Notre troisième objectif est de relater l’expérience vécue de ces jeunes étudiants Réunionnais dans leur ville d’accueil. Il s’agit de rendre compte de l’expérience de « l’étudiant étranger » des jeunes Réunionnais dans les cégeps situés dans les villes à très faible migration. La présence de ces jeunes Réunionnais dans ces villes ne se limite pas aux études. Au-delà de la formation professionnelle en soi, nous voulions mieux comprendre comment les jeunes étudiants Réunionnais vivent leur expérience de nouvel arrivant dans une ville à très faible migration et ses effets sur leurs intentions et la poursuite de leur projet prémigratoire.

Enfin, notre dernier objectif était de contribuer au corpus de connaissances sur l’immigration au Québec dans le contexte de la « régionalisation de l’immigration ». Le cas des jeunes étudiants Réunionnais au niveau collégial dans les villes à très faible migration constitue un apport complémentaire à la littérature encore trop insuffisante sur l’expérience des étudiants étrangers dans les cégeps au Québec.

1.4 Hypothèses

En lien avec notre questionnement de départ, nous avions formulé des hypothèses qui nous ont permis d’opérationnaliser notre méthode d’enquête exposée ci-après. Qu’elle soit expliquée par le contexte du pays de départ ou par l’attrait du pays d’accueil, la migration est

un projet plus ou moins défini, pensé à court ou à plus long terme, plus ou moins personnel et « destiné à être intégré dans une globalité » (Boutinet, 2015) c’est-à-dire dans un projet de vie. Notre première hypothèse est que l’installation à long terme des jeunes étudiants Réunionnais dans leur ville d’accueil ou dans une autre ville à très faible migration n’est que la continuité du projet prémigratoire. Cette première hypothèse sous-tend que le choix de ces jeunes étudiants Réunionnais de ne pas s’établir dans une ville à très faible migration au-delà de leur formation professionnelle est également partie intégrante du projet de migration au départ de La Réunion. Autrement dit, nous supposions qu’avant même la migration, les jeunes étudiants Réunionnais projetaient de s’établir ou non dans une ville à très faible migration.

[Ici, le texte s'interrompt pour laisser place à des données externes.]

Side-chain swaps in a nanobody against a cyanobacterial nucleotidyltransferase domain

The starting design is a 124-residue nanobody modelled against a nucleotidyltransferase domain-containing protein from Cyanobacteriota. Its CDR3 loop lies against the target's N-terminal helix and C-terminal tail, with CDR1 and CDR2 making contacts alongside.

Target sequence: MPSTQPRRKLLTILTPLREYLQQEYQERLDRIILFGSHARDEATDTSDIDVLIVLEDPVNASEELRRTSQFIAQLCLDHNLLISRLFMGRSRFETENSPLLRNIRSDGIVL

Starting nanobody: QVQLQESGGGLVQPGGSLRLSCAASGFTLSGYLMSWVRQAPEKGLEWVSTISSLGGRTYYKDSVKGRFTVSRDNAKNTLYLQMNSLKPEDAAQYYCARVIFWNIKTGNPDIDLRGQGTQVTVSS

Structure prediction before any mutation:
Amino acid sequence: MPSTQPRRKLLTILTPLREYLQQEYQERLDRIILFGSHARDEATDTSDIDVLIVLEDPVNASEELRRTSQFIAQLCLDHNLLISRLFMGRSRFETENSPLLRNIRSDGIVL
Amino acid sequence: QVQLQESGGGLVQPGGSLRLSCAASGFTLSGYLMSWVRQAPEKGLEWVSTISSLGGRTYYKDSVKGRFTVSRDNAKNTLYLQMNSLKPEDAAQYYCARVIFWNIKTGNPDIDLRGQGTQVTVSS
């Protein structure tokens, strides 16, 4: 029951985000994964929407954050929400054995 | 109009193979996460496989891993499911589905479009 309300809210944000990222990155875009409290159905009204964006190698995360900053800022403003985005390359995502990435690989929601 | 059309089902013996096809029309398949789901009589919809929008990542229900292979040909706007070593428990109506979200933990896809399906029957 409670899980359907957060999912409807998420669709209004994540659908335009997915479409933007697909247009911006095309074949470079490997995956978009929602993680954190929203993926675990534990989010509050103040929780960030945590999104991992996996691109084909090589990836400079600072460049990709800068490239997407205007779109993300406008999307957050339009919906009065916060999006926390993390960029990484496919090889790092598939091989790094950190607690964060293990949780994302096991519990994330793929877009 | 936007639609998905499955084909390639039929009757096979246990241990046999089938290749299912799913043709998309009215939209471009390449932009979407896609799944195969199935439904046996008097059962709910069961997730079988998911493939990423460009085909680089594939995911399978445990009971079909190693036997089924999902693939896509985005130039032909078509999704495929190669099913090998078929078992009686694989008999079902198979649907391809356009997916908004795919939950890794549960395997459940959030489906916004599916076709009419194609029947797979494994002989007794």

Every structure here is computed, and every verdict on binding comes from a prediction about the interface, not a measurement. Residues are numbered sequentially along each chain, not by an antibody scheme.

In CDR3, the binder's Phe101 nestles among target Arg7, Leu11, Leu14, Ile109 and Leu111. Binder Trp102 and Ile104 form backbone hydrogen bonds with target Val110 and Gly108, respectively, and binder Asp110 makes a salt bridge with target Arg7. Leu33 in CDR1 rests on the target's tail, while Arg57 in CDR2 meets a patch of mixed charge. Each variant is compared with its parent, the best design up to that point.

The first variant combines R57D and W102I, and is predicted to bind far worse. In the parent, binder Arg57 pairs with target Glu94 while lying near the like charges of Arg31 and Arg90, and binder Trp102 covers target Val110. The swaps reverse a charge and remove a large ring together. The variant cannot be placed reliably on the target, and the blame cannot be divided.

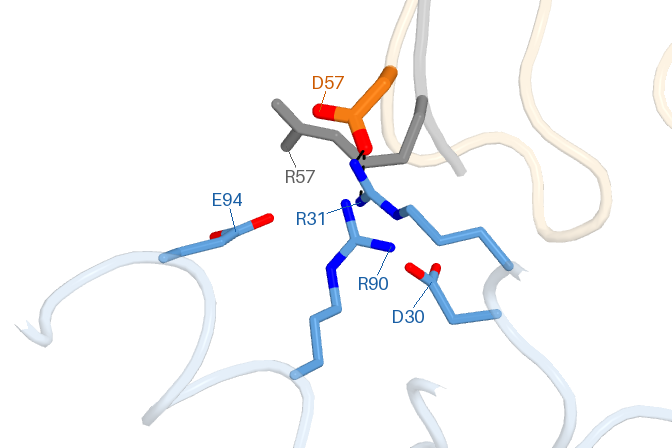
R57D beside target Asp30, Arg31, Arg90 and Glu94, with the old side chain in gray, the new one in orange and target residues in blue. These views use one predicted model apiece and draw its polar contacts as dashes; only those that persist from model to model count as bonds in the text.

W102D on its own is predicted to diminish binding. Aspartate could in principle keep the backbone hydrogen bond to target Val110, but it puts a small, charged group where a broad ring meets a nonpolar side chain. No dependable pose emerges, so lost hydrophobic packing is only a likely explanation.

Parce que l’expérience vécue participe à la construction du rapport à un objet (Jodelet, 2006), notre deuxième hypothèse est que l’installation à long terme des jeunes étudiants Réunionnais dans leur ville d’accueil ou dans une autre ville à très faible migration est un projet construit dans la relation à leur nouvel environnement de vie pendant leur formation professionnelle. Si le projet est une transformation du réel (Boutinet, 2015 : 212), nous supposons que le rapport au réel dans sa subjectivation participe à la construction et/ou à la transformation du projet de migration de ces jeunes étudiants Réunionnais. Autrement dit, le choix de ces jeunes étudiants Réunionnais de s’établir ou non dans leur ville d’accueil ou dans une ville à très faible migration résulterait des situations d’interaction et des manières de vivre ces situations.